◆ **PROBLEM DETAILS**
Among the entries below, which lines include the string "glycine"? Show each one.
RECORD SET Block Start
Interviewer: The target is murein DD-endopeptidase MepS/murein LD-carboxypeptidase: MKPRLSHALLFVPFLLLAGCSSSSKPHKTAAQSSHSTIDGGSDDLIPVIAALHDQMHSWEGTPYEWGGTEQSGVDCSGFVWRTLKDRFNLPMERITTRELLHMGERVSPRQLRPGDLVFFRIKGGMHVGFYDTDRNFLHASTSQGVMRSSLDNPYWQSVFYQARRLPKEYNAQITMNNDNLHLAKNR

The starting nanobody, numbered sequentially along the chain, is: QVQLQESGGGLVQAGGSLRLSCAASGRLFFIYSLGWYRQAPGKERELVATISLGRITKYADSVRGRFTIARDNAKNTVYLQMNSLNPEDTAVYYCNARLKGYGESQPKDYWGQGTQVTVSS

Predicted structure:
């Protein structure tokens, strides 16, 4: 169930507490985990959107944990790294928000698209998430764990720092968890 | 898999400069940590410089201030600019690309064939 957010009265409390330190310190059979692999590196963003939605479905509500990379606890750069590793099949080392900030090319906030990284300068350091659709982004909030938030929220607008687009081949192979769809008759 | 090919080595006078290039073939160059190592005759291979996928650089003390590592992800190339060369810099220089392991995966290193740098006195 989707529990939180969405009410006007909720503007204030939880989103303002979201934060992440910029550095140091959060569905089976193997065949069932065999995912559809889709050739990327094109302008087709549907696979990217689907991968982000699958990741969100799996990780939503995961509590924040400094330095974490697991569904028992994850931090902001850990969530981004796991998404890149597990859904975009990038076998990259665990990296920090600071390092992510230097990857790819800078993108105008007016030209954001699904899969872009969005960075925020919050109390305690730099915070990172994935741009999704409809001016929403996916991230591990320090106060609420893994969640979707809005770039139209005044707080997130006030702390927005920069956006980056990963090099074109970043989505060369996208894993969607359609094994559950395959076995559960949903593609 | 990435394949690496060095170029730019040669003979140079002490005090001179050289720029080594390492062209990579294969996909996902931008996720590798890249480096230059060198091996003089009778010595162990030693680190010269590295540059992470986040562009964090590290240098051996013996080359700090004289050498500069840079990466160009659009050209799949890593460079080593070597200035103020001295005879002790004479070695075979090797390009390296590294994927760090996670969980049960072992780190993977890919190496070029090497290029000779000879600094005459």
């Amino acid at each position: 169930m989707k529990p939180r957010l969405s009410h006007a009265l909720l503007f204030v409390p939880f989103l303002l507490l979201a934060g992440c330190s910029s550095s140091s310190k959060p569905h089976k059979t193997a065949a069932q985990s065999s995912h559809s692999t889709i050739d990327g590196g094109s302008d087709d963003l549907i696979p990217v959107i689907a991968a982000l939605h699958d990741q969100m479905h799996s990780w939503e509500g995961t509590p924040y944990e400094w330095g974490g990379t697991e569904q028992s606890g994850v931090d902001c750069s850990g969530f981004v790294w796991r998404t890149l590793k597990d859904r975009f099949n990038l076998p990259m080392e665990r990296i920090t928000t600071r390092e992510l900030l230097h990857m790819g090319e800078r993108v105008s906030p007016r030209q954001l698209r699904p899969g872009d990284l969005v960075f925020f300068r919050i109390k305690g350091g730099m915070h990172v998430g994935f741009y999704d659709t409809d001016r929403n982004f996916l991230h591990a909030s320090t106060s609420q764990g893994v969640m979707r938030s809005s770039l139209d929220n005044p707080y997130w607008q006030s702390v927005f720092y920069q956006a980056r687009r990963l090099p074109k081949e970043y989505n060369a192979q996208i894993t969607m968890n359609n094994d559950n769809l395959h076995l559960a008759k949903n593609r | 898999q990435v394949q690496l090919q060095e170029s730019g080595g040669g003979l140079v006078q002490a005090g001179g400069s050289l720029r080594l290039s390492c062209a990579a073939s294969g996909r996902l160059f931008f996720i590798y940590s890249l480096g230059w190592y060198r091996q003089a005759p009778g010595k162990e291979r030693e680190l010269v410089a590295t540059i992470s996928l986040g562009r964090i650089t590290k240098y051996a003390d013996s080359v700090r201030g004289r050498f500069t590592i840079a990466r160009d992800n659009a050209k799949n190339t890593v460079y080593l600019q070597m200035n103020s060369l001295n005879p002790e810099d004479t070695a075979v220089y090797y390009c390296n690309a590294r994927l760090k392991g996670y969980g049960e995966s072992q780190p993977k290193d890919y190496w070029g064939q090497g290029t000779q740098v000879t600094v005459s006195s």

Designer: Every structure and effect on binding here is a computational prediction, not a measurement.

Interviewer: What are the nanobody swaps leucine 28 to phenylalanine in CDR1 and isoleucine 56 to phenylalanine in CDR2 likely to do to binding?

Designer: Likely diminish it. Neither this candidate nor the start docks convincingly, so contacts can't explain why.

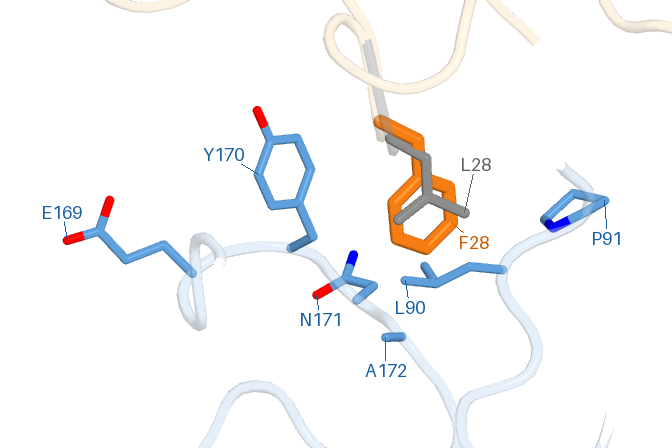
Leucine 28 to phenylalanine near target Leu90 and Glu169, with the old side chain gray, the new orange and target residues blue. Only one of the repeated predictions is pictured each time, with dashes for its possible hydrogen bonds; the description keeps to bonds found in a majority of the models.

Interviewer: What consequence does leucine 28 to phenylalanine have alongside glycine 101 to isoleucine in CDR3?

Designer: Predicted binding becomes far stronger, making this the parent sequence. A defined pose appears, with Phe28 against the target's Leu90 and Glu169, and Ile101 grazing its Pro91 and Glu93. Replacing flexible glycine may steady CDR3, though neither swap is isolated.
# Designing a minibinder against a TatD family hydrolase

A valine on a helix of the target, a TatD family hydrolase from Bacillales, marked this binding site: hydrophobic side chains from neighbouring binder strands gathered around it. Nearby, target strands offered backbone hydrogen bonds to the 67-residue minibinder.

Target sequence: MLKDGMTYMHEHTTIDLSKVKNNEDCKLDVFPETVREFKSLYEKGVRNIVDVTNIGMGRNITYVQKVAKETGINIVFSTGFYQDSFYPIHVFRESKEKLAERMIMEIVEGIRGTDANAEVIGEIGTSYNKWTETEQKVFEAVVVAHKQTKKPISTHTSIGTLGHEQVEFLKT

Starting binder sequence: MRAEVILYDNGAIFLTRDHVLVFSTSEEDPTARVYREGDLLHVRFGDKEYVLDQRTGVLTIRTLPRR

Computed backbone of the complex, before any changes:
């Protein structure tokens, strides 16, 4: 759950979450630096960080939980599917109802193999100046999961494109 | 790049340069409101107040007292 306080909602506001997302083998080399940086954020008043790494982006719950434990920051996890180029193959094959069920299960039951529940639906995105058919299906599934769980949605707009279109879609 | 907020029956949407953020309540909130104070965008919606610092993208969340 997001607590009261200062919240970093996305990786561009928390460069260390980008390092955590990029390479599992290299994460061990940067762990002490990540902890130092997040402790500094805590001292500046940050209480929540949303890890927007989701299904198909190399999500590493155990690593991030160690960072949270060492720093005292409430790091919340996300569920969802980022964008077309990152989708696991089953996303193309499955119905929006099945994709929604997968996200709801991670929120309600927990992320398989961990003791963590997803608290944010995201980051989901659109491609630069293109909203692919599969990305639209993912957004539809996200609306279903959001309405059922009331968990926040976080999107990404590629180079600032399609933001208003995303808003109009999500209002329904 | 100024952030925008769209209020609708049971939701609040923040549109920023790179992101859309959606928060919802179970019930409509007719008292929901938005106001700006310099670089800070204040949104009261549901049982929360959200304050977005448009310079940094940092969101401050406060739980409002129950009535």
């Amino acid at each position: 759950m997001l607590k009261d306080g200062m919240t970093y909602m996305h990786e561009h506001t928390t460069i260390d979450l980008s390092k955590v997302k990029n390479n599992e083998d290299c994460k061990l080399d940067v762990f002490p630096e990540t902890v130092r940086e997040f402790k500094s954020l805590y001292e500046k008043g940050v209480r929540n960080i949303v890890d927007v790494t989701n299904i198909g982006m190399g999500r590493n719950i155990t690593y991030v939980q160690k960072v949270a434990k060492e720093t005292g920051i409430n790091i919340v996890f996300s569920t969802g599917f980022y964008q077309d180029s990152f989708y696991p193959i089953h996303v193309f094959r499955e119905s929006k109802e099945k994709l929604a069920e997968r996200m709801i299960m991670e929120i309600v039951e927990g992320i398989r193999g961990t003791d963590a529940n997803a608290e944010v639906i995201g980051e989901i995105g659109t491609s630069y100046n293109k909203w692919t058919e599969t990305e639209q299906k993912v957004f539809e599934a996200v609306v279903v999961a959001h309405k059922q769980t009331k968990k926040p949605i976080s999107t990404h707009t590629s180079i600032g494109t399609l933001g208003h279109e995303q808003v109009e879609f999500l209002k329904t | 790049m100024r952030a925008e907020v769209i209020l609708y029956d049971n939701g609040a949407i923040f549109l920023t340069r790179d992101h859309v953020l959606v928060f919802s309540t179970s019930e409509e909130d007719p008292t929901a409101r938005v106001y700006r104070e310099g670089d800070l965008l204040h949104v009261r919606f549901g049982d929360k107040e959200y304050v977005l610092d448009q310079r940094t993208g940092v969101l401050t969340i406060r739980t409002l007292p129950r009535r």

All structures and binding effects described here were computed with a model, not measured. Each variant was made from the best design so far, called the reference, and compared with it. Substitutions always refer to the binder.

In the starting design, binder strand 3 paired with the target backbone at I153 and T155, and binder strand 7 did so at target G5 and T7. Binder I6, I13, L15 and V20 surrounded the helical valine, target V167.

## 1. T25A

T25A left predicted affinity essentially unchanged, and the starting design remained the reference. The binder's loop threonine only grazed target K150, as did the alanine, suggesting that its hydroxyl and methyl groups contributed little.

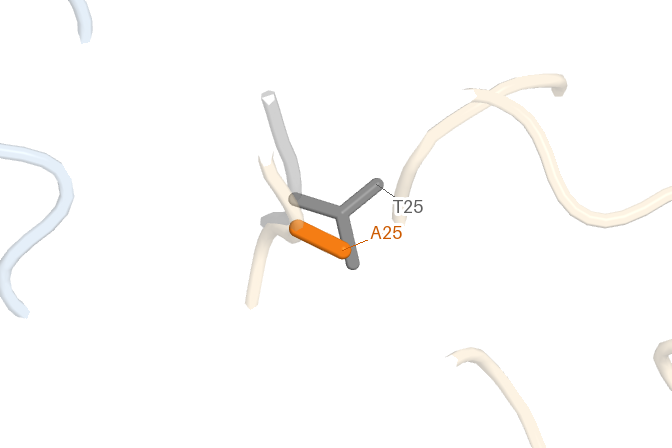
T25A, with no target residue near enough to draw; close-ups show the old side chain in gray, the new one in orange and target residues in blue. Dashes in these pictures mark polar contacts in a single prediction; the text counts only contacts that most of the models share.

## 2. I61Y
RECORD SET Block End
◆ **TASK RESULT**
Interviewer: What consequence does leucine 28 to phenylalanine have alongside glycine 101 to isoleucine in CDR3?
Designer: Predicted binding becomes far stronger, making this the parent sequence. A defined pose appears, with Phe28 against the target's Leu90 and Glu169, and Ile101 grazing its Pro91 and Glu93. Replacing flexible glycine may steady CDR3, though neither swap is isolated.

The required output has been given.